JeepHammer
SHOOTER
I don't put away food in storage.
I store what we eat.
Enlarge your pantry, rotate stocks, and store more of what your family eats.
AMEN!
The well stocked pantry!
Wouldn't work for everyone, but we do sugar (nitrate), keep it dry and it will last virtually forever.
Salt. Much easier to do home canning with salt.
We actually have several kinds of salt, different tastes and different applications.
Pepper corns. Dry them out & seal them up, last virtually forever. Grind them when you need them. We usually do pint jars in the oven to seal up the canning jars.
We dry several kinds of peppers out of the garden, but I can't grow a pepper corn tree in Indiana (I tried several times)
Dry peppers, then stick them in a can and oven seal them, again, virtually forever.
Canned & dried apples, along with whole root cellar apples.
Canning regular potatoes is a waste of time for me, takes a full on pressure canning and they always get mushy, more like mashed potatoes when they come out and you heat them up.
Baby new potatoes are another story, I put them in green beans with onions,
And I throw up a few cans of new/baby potatoes. I can't tell you why, but they keep their shape & texture better.
When you put potatoes in the root cellar, sit a saucer on top and set an apple on it.
The gasses from a decomposing apple will keep potatoes crisp MUCH longer.
(One of those grandpa things)
I home can tomatoes until I can't stand to see a tomato for a couple months.
Salsa, ketchup, tomato chunks & juice for soup, pasta sauce with the works, even meat when you pressure can.
I'm always amazed how many jars of tomato products we go through.
Pasta is stupid easy to make, dry and oven can.
Shells, noodles, spaghetti, get the moisture down to 3%-5% and seal jars in the oven.
There are so many beans & legumes I can't keep track, some make good flour, a real change of pace from plain old bleached wheat.
My old standby for stupid cold days is ham & bean soup with WAY too much butter, just cook it in the can while I'm pressure canning.
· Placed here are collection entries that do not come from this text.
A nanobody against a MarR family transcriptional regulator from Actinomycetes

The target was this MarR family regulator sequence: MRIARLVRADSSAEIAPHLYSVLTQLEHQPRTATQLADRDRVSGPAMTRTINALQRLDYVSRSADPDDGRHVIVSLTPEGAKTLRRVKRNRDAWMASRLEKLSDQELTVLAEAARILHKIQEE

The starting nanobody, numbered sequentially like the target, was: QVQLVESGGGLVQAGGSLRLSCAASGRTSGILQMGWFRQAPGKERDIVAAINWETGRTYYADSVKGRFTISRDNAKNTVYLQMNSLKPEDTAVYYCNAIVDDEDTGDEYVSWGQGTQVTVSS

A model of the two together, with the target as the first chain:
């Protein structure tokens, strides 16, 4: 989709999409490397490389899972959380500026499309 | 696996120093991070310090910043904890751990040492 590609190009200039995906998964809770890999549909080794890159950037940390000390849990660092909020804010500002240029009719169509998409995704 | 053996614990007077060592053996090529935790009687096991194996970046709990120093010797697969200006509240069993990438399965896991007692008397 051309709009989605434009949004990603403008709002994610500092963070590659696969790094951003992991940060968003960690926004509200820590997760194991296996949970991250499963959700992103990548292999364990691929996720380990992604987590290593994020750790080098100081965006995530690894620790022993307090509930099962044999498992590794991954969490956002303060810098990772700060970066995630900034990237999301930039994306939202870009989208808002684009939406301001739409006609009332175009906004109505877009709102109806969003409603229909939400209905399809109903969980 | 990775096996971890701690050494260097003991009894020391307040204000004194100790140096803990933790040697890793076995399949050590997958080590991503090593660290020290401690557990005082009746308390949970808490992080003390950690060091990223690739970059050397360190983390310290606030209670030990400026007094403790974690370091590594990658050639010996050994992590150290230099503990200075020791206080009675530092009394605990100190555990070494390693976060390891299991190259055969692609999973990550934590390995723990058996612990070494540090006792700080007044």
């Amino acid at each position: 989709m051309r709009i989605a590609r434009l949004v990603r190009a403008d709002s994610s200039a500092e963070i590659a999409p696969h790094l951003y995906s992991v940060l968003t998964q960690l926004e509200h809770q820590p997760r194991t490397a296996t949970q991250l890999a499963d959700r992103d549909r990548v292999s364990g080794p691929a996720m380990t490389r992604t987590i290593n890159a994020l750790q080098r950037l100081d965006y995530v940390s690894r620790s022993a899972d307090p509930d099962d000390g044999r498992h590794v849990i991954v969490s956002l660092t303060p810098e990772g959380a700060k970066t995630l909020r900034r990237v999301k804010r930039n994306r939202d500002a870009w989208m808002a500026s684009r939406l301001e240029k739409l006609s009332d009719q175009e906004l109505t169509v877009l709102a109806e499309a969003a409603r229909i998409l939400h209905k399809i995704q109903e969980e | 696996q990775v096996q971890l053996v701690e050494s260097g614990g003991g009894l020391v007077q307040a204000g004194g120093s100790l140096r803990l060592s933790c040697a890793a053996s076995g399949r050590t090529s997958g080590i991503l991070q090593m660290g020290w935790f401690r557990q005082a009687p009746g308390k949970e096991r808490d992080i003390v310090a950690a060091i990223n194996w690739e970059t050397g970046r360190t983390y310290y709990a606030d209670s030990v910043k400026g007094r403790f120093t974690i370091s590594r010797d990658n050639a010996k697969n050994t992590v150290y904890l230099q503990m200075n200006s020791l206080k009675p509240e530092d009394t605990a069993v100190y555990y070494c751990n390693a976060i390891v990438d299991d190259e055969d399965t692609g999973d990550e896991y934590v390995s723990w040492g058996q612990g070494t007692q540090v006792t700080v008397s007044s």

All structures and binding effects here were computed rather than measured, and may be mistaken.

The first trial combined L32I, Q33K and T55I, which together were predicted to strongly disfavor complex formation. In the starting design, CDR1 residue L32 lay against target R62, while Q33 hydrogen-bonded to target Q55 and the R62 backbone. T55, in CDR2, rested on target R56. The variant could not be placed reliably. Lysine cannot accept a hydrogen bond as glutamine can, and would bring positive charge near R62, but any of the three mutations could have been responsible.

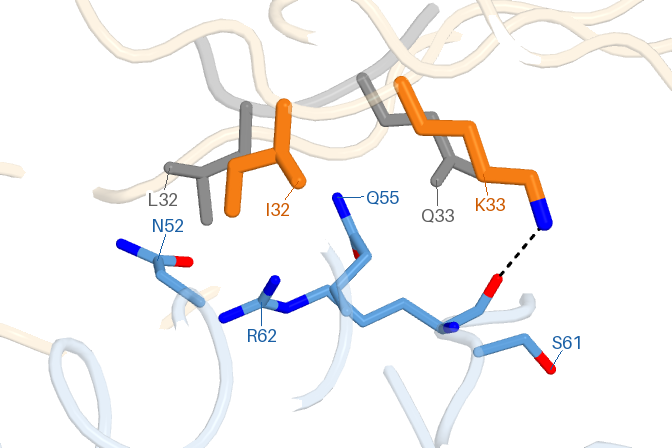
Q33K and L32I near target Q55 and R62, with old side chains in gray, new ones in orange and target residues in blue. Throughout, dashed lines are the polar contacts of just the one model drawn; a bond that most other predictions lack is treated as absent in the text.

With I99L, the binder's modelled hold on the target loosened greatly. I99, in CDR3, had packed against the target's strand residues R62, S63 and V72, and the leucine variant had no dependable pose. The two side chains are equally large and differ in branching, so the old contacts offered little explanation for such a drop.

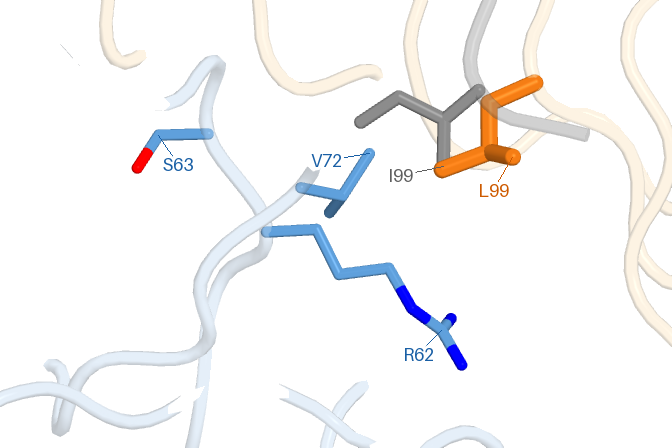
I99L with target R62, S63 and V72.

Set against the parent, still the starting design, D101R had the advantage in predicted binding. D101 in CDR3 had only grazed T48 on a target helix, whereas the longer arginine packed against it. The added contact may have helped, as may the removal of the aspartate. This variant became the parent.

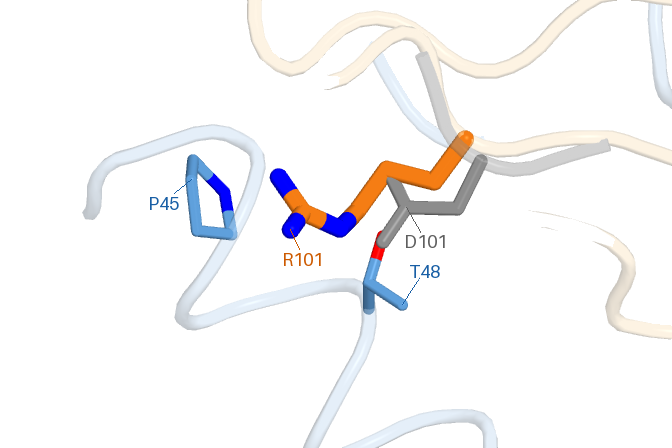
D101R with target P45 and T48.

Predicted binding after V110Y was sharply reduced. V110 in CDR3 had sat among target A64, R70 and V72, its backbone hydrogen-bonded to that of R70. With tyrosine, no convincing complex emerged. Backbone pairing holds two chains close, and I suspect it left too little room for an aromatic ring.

Out of the jar, into a pan for 5 minutes and off to the races! Good stuff!
You *Can* can corn bread, again, just cook it in the jar when canning it.
It comes out in chunks, but it's still corn bread!
My wife does cookies, cake & brownies in jars, and again, it cooks while it's canning/sealing.
The trick is to learn how much batter to put in the jar so it doesn't push the lids off and contaminate the seal.
The brownies don't last long, I know where she hides them!
I'm all for the well stocked pantry, but we also grow a lot of what's in the pantry, so I stock up on canning jar lids.
I want to eat next winter and the winter after that too!